AI-generated tests are treated as a starting point, not a completion. The adversarial review is now a required step in our code review process for any AI-assisted PR.
New dependencies introduced by AI-generated code require explicit senior engineer approval. The AI will add them freely. We need a human to consciously decide each time that the coupling is acceptable.
We have a standing weekly exercise where one engineer picks a module and attempts a bounded change without looking at the implementation details first. If the change is harder than it should be, we investigate why.
None of this is anti-AI. All of it is standard engineering discipline that we should have been applying consistently regardless of how the code was generated. The AI-assisted sprint revealed the gaps in our process by filling those gaps with locally correct but globally fragile solutions, faster than our review process was equipped to catch.
For individual engineers trying to build the audit muscle independently, the tools that have been most useful on my team: Sourcegraph for navigating large codebases and tracing where a specific function or pattern is used across the entire repository which is invaluable for discovering the coupling patterns described above. CodeClimate for tracking maintainability trends over time rather than point-in-time snapshots, which is the only way to see whether your codebase is getting harder or easier to change as a trend. GitHub’s code scanning (powered by CodeQL) for the security debt specifically like it catches a meaningful fraction of the vulnerability patterns that AI-generated code tends to introduce without ceremony.

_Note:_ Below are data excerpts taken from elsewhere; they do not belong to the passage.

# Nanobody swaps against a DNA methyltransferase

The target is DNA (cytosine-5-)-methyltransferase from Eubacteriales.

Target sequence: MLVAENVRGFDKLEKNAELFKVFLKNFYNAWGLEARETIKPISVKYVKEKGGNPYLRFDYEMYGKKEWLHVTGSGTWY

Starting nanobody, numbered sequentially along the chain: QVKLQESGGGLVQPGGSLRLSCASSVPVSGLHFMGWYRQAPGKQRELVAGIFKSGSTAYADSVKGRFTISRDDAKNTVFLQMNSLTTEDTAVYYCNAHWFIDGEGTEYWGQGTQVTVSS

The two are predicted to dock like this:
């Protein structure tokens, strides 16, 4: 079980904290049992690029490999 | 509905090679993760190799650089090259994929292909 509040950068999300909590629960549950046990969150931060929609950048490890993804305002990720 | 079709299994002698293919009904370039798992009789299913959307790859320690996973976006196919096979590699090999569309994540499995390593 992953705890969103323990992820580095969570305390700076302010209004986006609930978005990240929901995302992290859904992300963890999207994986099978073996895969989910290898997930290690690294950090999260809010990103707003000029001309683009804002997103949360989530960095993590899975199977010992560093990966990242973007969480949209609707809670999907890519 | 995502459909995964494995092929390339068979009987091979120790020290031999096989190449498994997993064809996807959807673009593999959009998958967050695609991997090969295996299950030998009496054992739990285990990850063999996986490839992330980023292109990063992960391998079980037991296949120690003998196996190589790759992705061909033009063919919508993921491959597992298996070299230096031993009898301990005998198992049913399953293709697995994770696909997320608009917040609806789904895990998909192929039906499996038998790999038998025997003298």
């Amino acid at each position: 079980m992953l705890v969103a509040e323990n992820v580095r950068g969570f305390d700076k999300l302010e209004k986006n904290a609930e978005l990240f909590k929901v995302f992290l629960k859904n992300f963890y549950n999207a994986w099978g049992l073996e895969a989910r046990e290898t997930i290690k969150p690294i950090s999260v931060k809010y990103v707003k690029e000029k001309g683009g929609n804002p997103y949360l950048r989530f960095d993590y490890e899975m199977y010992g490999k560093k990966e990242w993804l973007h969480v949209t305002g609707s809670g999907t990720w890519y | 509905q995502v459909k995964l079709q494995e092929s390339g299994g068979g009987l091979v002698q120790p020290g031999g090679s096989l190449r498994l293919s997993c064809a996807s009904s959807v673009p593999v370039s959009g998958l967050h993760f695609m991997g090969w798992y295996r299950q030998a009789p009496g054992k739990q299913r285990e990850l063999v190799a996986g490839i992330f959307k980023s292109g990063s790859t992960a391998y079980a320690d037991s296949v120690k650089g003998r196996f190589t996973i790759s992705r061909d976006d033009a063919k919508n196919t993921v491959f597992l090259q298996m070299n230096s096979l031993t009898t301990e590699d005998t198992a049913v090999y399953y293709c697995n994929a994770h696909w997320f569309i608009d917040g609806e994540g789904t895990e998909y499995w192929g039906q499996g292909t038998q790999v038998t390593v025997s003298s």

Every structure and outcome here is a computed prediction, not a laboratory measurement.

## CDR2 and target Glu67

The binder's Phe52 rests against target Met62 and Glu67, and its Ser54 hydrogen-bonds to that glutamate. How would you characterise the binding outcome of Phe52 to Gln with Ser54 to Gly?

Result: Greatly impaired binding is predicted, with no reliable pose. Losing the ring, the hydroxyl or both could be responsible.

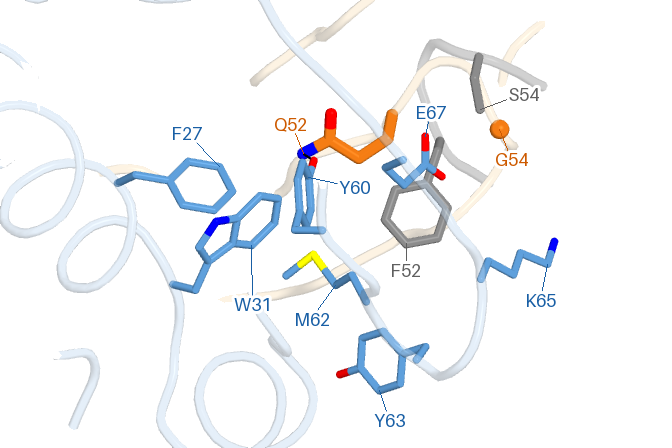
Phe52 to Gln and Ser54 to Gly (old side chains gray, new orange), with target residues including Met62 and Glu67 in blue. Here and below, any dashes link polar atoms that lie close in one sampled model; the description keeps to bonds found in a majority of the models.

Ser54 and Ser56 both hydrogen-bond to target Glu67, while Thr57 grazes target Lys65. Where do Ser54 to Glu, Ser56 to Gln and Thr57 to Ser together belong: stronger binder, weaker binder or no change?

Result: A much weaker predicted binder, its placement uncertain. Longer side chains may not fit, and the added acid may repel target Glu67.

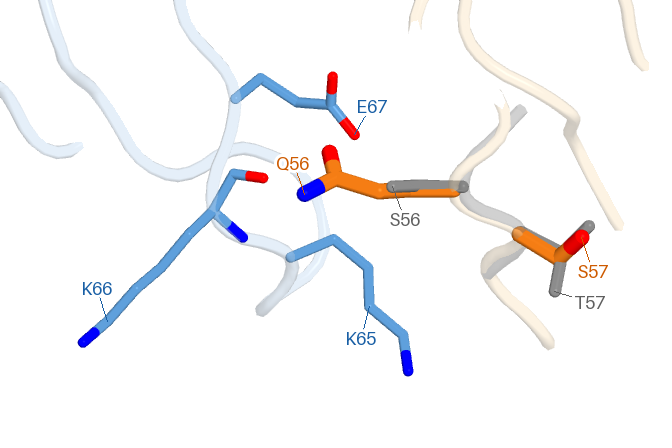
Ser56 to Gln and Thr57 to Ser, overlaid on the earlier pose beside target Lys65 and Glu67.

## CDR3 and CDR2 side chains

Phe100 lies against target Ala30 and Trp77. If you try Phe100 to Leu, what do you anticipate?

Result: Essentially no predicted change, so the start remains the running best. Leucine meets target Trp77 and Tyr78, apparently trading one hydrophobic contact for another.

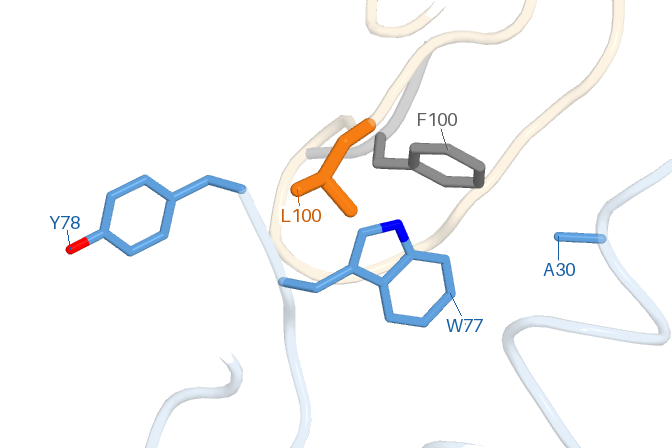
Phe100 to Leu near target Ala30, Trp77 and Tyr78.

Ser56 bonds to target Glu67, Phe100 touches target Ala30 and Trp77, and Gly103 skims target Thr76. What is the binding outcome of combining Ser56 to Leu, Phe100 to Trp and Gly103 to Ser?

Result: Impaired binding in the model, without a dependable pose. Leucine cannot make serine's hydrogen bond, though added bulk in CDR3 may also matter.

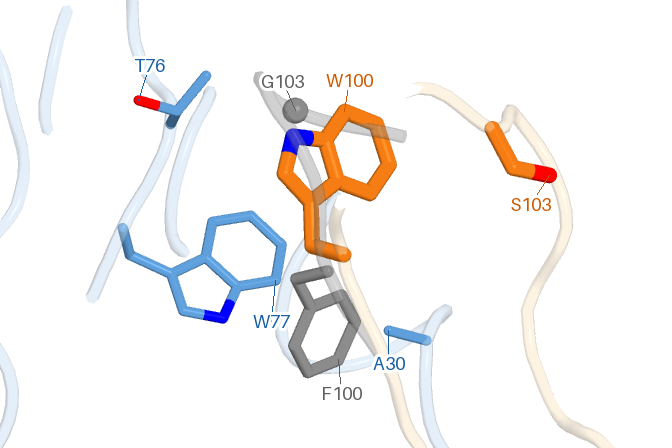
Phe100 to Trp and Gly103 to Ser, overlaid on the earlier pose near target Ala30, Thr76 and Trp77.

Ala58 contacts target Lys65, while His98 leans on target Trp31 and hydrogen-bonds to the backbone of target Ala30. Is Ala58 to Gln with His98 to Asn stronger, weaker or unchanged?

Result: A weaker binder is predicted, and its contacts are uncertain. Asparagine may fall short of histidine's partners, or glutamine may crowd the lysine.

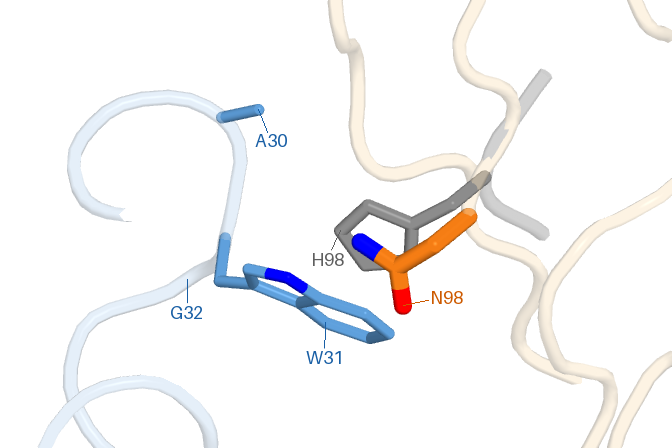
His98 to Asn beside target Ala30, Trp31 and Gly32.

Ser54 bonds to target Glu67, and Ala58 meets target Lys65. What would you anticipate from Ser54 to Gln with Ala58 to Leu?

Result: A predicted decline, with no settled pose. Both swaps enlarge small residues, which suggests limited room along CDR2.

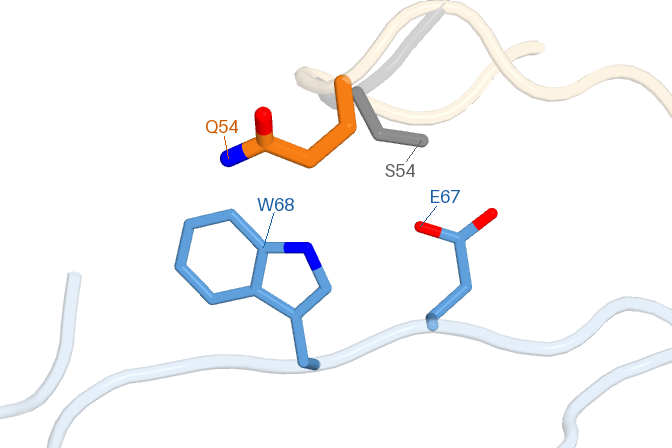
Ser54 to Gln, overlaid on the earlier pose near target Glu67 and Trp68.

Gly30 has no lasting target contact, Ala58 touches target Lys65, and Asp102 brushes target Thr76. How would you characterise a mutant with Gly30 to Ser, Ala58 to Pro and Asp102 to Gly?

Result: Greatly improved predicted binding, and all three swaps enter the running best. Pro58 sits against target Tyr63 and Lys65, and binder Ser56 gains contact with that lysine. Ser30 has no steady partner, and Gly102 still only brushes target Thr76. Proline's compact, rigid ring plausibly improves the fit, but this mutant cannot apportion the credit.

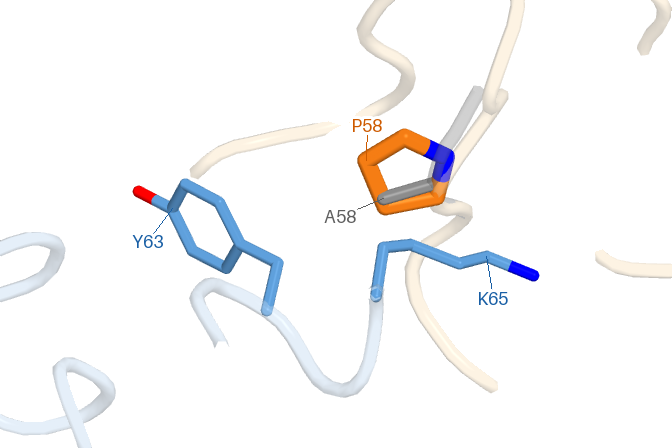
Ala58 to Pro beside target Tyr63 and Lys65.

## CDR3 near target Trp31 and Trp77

One practical note for anyone who is currently job searching or keeping themselves interview-ready alongside this kind of team-level work: the skills this audit required is reading unfamiliar code critically, tracing dependencies, identifying coupling and are the exact skills companies are now testing in technical interviews. The interview bar has shifted away from pure algorithmic output toward code review and architectural judgment, and understanding what a specific company tests in their current loops matters for how you allocate prep time. For that calibration, a combination of recent Glassdoor interview reports, Blind threads from the past six months, and PracHub () is the most efficient way to understand whether a company is running algorithmic rounds, code review rounds, or a mix without wasting weeks preparing for the wrong format.
The honest version
The velocity numbers were real. We shipped more features in twelve months than we had in any comparable period. The product is better for it. Some of the AI-generated code is excellent and will be in the codebase for years with no problems.
But the maintainability cliff is also real, and it arrived on a timeline that caught us off guard. The new hire’s observation that the codebase was hard to reason about despite being syntactically clean and is the most precise description of AI-generated technical debt I have encountered. It looks fine. It reads fine. It passes review. And then you try to change something and you discover that the system as a whole has properties that none of the individual pieces would suggest.
The teams that are going to do this well are the ones that treat AI coding tools the way senior engineers already treat junior engineers: with trust, with expectation, and with the judgment to know when to override the output. The tools are excellent at what they do. What they do is not the full job.